还是很爱在歌里找不再有的轰烈,粤语歌总是狠绝,再卑微也要唱:“难道要我说我爱到想死。”
就是痛不到我身上了,那都离我太远太远了。
02
再往前,也说梦想。和那时的玩伴聚在桌前,夏日漫长的午休时间,她转头和我说,想不到以后自己会做什么,工人?老师?想到也许会找不到自己前进的方向,迷茫又不甘心。
我说我不知道,但要是我,就要和文字打一辈子交道。
后来回头看,我总会想起我上大学那年,要好的哥哥突然长叹一口气说:“我好羡慕你。”
他那年即将大学毕业,读的是与他父母工作相关的专业。
哥哥说:“你从小就不一样,你知道自己要什么。”
我无从反驳,只能问他:“那你现在想好要做什么了吗?”
他说:“不知道,我只知道我不要什么。”
大四那年哥哥选择了出国留学,和本科已经是全然不同的专业。看着他在新西兰的高空中跳伞,分享熬了半夜等到的极光。我在心里悄悄说,恭喜你啊。

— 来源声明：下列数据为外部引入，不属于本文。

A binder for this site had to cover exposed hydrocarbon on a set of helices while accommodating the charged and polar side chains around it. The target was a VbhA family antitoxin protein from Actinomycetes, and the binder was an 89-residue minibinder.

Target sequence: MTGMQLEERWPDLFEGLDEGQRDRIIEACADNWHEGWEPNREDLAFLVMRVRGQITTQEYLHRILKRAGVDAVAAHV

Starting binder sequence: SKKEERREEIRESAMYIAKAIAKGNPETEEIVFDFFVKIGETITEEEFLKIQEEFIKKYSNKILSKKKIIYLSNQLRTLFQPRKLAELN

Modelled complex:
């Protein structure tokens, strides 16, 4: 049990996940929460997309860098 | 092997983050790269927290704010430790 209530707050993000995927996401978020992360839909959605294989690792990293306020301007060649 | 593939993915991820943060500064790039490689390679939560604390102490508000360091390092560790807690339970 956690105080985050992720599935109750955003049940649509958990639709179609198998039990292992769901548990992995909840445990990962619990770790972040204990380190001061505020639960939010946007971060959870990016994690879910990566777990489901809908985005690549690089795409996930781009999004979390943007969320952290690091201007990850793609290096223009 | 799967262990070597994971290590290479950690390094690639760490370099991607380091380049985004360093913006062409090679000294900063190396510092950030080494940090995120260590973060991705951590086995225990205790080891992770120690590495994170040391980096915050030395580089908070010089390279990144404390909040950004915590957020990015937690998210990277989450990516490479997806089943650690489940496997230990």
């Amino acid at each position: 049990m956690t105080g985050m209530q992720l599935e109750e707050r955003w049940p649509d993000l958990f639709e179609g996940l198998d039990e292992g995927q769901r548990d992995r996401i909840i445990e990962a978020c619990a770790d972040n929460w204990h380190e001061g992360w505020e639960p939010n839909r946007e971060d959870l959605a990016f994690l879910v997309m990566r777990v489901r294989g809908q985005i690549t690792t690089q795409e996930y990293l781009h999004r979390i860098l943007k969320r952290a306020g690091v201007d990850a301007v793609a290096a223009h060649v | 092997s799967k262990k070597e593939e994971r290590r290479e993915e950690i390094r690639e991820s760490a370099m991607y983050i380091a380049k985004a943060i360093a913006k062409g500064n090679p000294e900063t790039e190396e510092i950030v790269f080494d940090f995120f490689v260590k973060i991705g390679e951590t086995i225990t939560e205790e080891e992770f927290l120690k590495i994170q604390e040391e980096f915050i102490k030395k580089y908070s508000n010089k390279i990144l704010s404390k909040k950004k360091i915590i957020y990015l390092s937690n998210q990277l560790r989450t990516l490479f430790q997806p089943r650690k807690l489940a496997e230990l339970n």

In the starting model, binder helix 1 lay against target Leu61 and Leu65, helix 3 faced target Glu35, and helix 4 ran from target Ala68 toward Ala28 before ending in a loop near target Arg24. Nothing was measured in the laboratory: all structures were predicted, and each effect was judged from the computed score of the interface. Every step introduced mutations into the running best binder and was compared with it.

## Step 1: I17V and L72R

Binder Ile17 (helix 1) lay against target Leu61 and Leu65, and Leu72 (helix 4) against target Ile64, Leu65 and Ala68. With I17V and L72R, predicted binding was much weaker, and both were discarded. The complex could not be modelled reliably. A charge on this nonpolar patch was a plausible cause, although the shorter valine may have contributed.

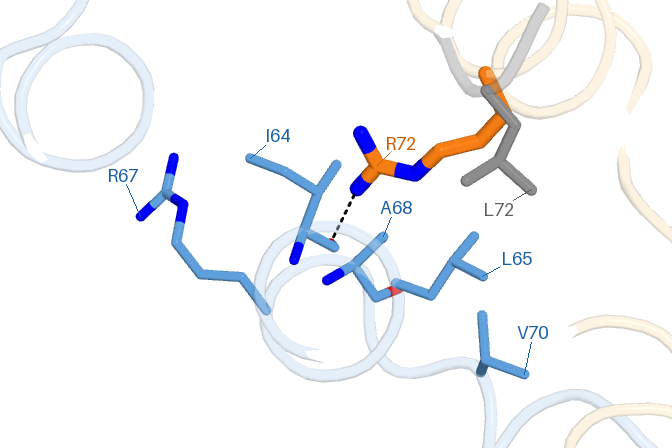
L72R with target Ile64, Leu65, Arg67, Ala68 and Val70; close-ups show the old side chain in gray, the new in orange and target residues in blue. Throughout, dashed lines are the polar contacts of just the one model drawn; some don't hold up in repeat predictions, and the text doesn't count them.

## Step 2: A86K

你现在似乎已经知道自己想要什么了,而能够鼓起勇气选择自己想要的路,已经很难得。
03
还说过要自由。
那时说得最多的就是“不自由,毋宁死”。谁都别想绑住我,除非我心甘情愿被绑住。
确实想不到会过上像现在这样的安稳生活,总觉得十二岁是尽头,或者十四岁,难道还有十八岁?那时比起期盼,更惧怕未来,想到时间过得飞快,在新年夜的热闹里落下眼泪。

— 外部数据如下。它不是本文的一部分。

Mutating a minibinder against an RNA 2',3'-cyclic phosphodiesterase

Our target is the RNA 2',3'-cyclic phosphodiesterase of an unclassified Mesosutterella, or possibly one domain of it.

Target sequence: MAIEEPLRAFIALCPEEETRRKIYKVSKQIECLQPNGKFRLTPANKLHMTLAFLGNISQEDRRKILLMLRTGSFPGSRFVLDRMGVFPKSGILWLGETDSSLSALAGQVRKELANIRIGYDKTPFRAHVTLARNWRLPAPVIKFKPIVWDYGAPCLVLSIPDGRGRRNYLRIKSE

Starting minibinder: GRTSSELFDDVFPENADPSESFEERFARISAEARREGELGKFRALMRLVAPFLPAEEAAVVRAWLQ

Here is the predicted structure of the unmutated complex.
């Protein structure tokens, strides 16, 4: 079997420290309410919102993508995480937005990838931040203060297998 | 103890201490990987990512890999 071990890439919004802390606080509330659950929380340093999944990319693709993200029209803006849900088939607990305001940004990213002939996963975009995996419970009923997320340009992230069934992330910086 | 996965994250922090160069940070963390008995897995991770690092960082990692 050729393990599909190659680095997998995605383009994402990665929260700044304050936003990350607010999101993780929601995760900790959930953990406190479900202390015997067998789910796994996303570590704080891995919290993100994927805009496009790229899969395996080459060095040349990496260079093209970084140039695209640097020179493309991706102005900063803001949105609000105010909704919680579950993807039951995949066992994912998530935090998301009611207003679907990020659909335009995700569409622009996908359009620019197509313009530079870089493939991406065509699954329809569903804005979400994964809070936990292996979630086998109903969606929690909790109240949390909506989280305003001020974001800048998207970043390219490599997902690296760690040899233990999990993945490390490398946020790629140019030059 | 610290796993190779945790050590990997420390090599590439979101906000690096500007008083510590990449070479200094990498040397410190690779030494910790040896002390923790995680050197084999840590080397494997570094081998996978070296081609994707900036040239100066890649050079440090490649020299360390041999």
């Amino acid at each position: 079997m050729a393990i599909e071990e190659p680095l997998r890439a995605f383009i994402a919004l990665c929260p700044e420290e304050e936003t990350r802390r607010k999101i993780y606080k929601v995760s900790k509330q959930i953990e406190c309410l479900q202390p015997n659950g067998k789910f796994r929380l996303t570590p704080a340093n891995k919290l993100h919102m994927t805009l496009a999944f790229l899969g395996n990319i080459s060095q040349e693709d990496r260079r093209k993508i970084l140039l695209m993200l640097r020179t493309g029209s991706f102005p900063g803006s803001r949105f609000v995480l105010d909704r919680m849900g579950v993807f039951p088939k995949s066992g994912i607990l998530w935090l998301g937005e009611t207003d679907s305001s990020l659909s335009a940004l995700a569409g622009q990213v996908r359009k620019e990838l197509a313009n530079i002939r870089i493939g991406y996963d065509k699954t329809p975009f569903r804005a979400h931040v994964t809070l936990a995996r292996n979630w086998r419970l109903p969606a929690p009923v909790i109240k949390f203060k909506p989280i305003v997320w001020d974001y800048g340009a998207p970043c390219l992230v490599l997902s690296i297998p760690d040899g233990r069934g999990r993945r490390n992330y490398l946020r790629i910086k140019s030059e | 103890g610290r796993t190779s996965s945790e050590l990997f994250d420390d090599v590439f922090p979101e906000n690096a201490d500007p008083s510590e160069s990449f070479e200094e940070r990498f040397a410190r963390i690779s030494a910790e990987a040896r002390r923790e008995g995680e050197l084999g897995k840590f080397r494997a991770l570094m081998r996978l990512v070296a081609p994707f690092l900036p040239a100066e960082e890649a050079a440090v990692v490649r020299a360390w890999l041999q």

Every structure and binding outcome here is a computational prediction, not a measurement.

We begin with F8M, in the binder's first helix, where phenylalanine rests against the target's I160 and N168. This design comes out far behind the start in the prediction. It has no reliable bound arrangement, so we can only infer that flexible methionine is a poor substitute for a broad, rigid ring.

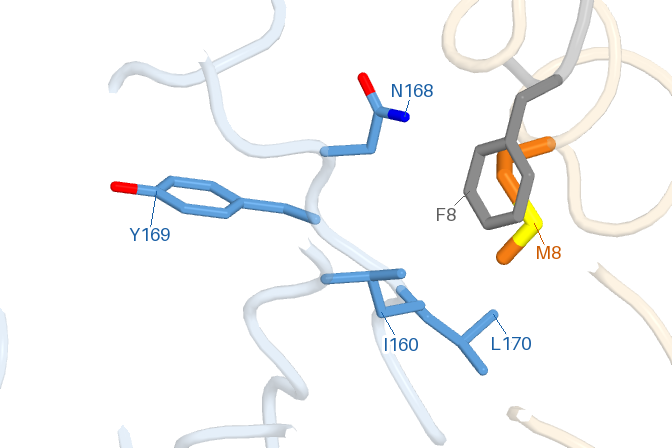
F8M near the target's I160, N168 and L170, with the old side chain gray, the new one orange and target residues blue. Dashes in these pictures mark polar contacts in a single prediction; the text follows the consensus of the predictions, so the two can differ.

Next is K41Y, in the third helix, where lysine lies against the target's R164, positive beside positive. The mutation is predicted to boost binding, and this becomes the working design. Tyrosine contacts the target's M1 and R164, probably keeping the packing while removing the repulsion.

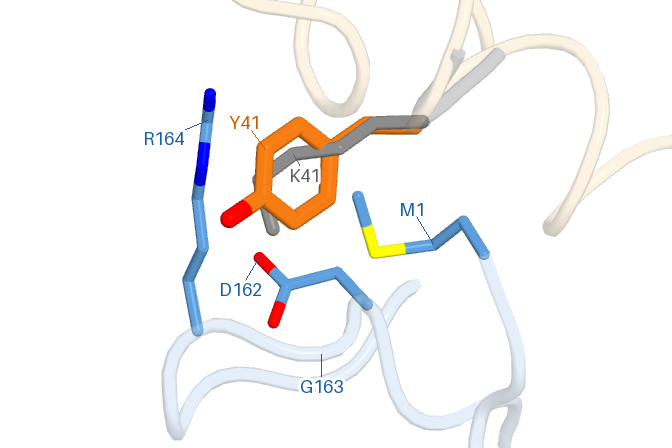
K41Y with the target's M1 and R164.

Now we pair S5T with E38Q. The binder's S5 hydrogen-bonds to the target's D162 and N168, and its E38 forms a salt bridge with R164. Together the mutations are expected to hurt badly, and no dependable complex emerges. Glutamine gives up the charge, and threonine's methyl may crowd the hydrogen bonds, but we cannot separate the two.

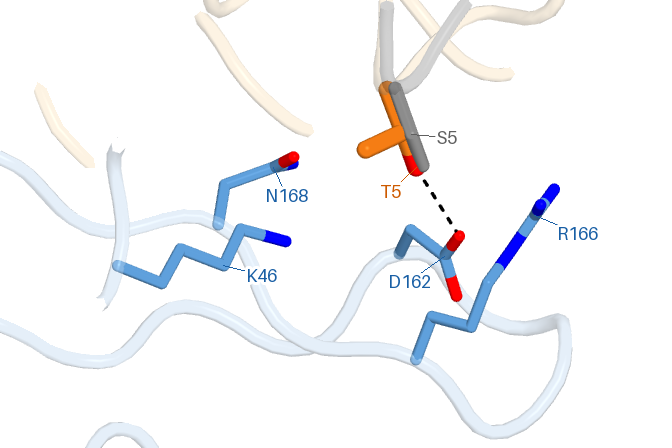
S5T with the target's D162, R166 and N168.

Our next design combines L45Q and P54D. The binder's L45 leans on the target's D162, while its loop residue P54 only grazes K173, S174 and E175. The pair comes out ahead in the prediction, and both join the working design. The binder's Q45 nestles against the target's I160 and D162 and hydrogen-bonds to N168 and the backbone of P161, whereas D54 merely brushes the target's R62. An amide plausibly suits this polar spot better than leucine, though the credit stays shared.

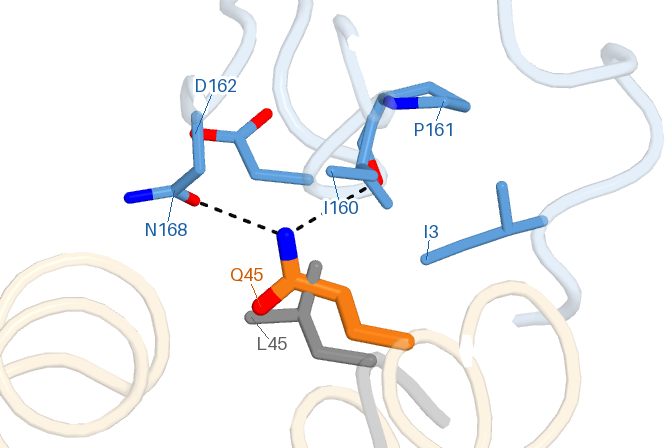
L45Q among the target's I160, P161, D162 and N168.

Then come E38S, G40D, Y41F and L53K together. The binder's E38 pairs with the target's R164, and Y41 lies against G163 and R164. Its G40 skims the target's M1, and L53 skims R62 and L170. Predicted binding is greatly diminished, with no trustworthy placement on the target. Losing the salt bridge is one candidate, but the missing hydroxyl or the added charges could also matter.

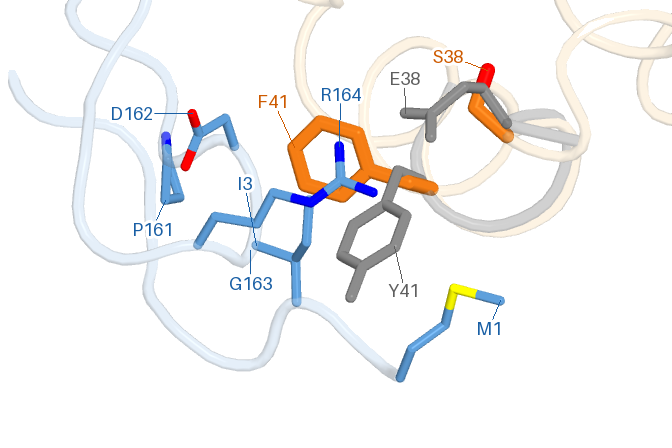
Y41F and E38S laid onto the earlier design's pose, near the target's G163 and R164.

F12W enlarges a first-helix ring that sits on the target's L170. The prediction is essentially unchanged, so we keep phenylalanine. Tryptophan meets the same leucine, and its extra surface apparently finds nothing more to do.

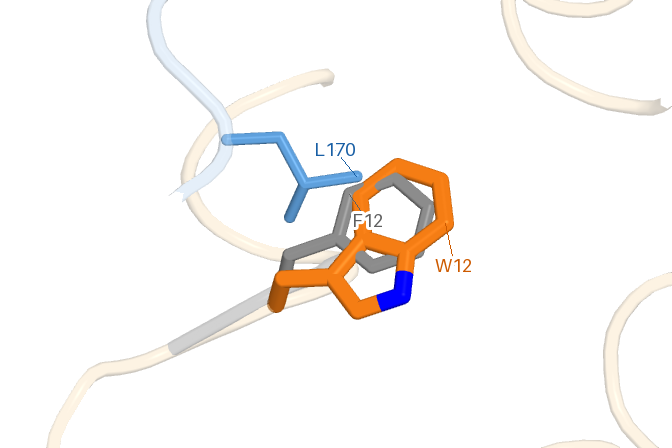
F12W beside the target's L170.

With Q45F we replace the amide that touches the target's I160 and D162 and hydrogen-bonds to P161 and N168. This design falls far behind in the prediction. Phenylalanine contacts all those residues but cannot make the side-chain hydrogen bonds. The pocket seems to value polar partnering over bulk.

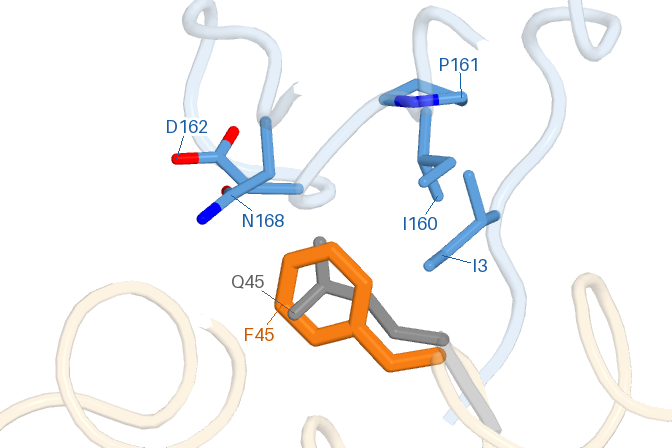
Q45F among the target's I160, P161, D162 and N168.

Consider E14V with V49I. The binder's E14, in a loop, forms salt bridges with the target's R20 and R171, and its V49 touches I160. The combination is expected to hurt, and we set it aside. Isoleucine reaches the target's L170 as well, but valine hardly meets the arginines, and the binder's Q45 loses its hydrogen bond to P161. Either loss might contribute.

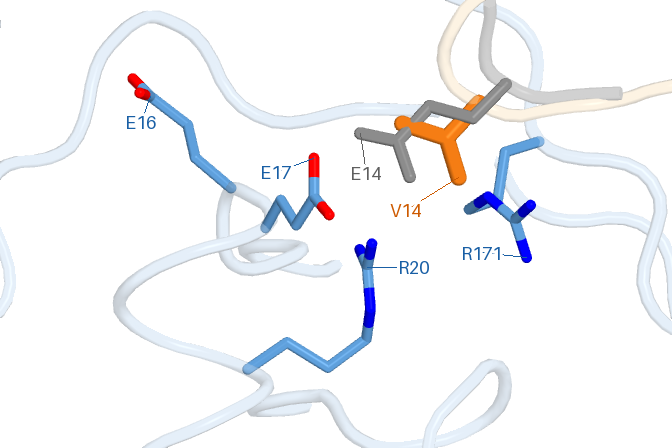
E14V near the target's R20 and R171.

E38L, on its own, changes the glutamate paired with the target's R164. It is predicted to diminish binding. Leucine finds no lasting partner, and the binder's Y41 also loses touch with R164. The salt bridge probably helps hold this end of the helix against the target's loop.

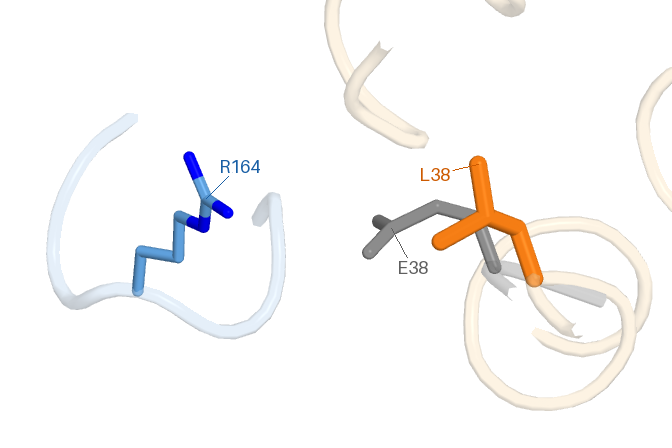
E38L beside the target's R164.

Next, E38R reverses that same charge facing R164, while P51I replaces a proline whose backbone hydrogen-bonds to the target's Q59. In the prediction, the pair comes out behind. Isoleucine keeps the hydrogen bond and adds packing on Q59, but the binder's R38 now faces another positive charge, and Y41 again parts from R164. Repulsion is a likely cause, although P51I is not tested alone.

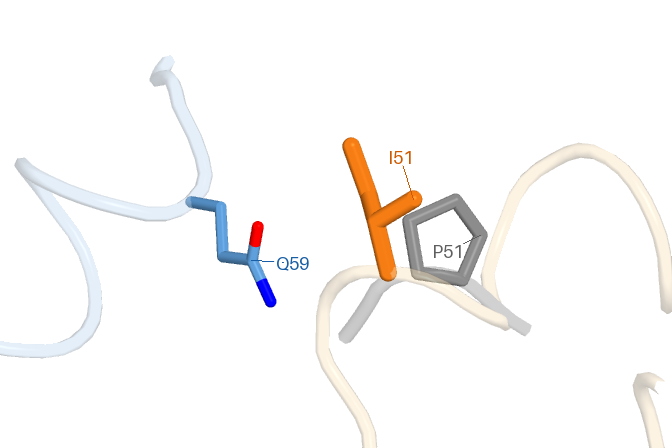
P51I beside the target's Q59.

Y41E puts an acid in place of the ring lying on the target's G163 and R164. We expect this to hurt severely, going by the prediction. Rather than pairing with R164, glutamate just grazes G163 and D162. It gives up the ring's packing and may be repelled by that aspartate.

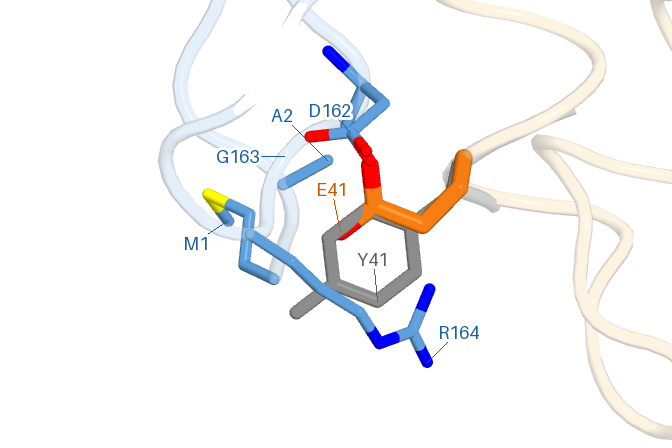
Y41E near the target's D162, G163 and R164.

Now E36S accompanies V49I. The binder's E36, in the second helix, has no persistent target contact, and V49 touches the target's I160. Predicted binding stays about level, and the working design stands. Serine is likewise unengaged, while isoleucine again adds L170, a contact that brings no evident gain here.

好像人在疯狂过后会自然而然地趋向那个安稳的阶段,如同现在的我的每日。但真实的自己还是逆反得要命,像激发迟来的叛逆因子,想飙机车,想组乐队,耳机里播着吵聋耳朵的歌,跳上火车跑到没人认识的地方去。
折中。我把剩下的币都丢进摩托游戏里,和旁边的小男孩以及他的妈妈同台竞技,为了加大油门拼命转动车把,莫名激起无理胜负欲的结果是手腕挥之不去的酸痛。
可我痛快,人生不就要个痛快。
04
冬天可能就是享受孤独和尽情丧气的季节吧,在动漫城玩到冒汗,再钻出商场的时候,竟觉得这阵冷风也来得不错。
缩在厚实的外套里,我有种恍如隔世的错觉。只觉过去的一小时,我就同突然落到岛屿,在苦情歌里无尽地漫游。
手机上刚刚和Z发过消息:唱完了,把币玩完回家。
还在苦苦开会的Z回我:又这么晚吃,胃稍微好点就这样。
有人有情饮水饱,我上头的时候顾不上那么多还不行吗。
不过……承认对方说得有道理,不再和所有人对着干也是成为大人后的改变之一。
虽然人生信条依旧是不归顺,不投降,但还是学会了对自己的快乐负责。做小孩没什么不好,可是成为大人好像也没那么差劲。
于是我又打字:好的,阿Sir,马上回家吃肉。
漫游结束,该回家了。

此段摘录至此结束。